[About this exercise] Find "structure tokens, strides" below and begin at its line; stop after the line with "H26A beside target". Output those lines exactly, without pictures.
[[ Data records open ]]
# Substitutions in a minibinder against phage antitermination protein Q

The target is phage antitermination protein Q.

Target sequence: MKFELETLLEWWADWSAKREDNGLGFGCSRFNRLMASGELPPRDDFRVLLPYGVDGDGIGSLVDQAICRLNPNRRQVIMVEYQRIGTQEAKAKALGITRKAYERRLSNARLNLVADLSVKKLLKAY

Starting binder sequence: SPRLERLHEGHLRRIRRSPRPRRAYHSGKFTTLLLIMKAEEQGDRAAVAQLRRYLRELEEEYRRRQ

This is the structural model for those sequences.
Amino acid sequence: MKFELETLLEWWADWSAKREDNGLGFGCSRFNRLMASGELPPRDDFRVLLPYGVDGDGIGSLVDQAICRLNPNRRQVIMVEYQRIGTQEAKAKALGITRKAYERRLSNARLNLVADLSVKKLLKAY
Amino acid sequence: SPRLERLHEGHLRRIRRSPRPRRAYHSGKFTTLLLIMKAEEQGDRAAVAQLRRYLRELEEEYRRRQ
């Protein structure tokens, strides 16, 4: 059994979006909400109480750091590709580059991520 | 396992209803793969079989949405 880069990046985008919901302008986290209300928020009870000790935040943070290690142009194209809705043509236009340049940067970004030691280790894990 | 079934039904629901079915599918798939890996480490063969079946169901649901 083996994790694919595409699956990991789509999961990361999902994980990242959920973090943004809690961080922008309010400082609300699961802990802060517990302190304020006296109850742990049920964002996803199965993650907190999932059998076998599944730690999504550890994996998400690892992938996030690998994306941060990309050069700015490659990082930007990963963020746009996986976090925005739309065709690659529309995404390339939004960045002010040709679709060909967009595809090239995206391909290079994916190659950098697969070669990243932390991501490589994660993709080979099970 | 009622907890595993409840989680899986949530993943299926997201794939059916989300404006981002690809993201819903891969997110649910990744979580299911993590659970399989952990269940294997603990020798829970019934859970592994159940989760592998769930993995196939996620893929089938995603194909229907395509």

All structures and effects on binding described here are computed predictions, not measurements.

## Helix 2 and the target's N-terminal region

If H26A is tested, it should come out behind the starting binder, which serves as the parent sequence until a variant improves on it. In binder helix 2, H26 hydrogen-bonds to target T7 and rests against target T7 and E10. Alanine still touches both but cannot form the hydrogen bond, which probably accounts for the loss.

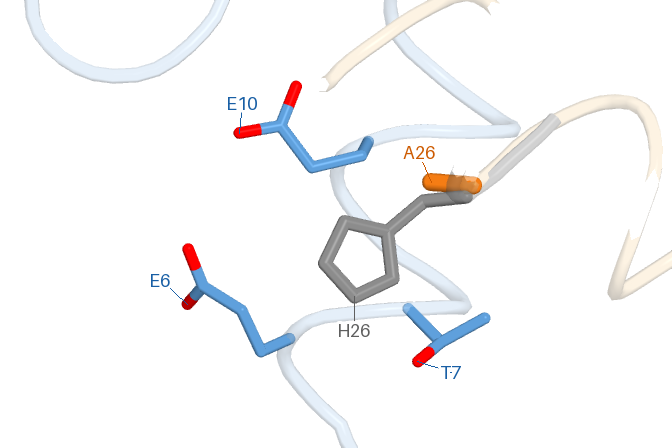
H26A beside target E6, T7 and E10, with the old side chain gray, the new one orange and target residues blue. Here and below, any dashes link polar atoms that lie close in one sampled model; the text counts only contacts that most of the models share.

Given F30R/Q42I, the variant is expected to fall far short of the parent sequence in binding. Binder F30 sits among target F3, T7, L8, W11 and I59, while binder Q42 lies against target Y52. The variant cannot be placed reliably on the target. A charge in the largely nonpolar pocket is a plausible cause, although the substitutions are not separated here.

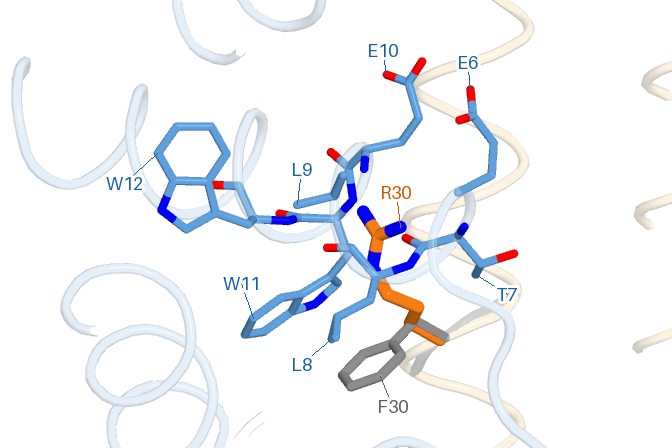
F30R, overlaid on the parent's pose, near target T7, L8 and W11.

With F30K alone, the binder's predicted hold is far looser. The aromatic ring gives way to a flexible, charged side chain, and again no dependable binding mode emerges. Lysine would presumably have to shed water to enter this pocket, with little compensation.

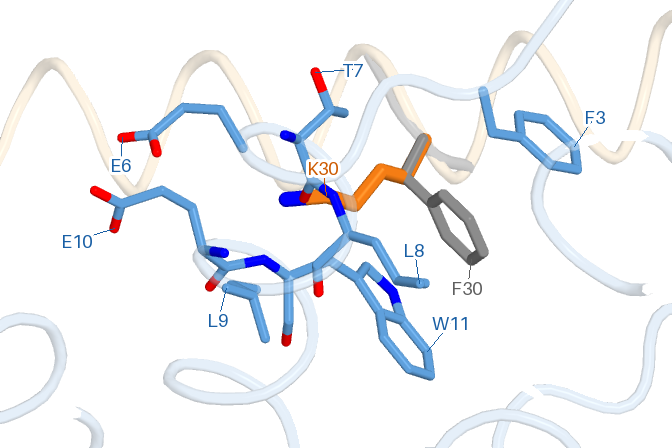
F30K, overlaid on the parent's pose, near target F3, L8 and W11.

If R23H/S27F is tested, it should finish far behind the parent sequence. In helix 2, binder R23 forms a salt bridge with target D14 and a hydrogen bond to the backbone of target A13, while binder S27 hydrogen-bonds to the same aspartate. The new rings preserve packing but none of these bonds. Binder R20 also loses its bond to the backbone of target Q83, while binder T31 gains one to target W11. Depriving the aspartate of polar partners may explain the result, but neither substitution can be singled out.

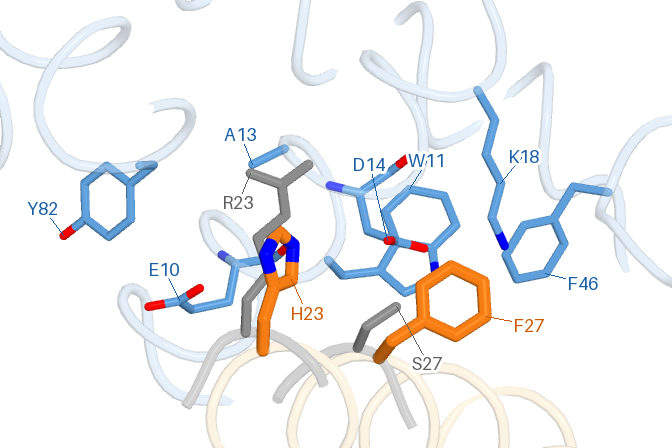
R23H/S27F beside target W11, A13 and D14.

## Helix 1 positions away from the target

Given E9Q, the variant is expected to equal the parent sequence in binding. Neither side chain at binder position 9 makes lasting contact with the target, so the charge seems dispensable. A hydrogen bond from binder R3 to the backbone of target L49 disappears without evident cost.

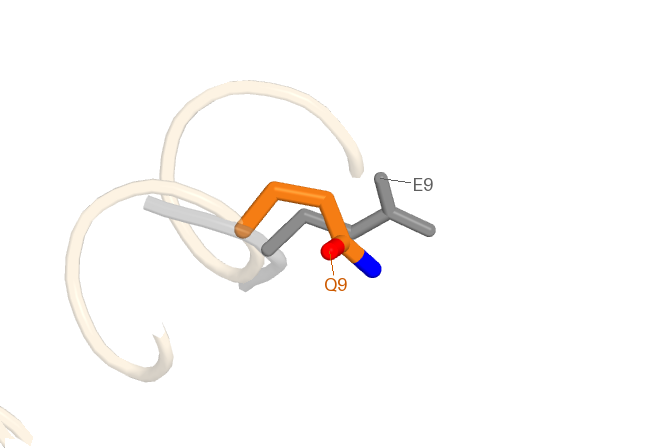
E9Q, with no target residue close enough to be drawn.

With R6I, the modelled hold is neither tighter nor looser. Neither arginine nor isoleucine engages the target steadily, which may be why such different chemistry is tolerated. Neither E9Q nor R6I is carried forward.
[[ Data records closed ]]
[Solution to this task]
């Protein structure tokens, strides 16, 4: 059994979006909400109480750091590709580059991520 | 396992209803793969079989949405 880069990046985008919901302008986290209300928020009870000790935040943070290690142009194209809705043509236009340049940067970004030691280790894990 | 079934039904629901079915599918798939890996480490063969079946169901649901 083996994790694919595409699956990991789509999961990361999902994980990242959920973090943004809690961080922008309010400082609300699961802990802060517990302190304020006296109850742990049920964002996803199965993650907190999932059998076998599944730690999504550890994996998400690892992938996030690998994306941060990309050069700015490659990082930007990963963020746009996986976090925005739309065709690659529309995404390339939004960045002010040709679709060909967009595809090239995206391909290079994916190659950098697969070669990243932390991501490589994660993709080979099970 | 009622907890595993409840989680899986949530993943299926997201794939059916989300404006981002690809993201819903891969997110649910990744979580299911993590659970399989952990269940294997603990020798829970019934859970592994159940989760592998769930993995196939996620893929089938995603194909229907395509």

All structures and effects on binding described here are computed predictions, not measurements.

## Helix 2 and the target's N-terminal region

If H26A is tested, it should come out behind the starting binder, which serves as the parent sequence until a variant improves on it. In binder helix 2, H26 hydrogen-bonds to target T7 and rests against target T7 and E10. Alanine still touches both but cannot form the hydrogen bond, which probably accounts for the loss.

H26A beside target E6, T7 and E10, with the old side chain gray, the new one orange and target residues blue. Here and below, any dashes link polar atoms that lie close in one sampled model; the text counts only contacts that most of the models share.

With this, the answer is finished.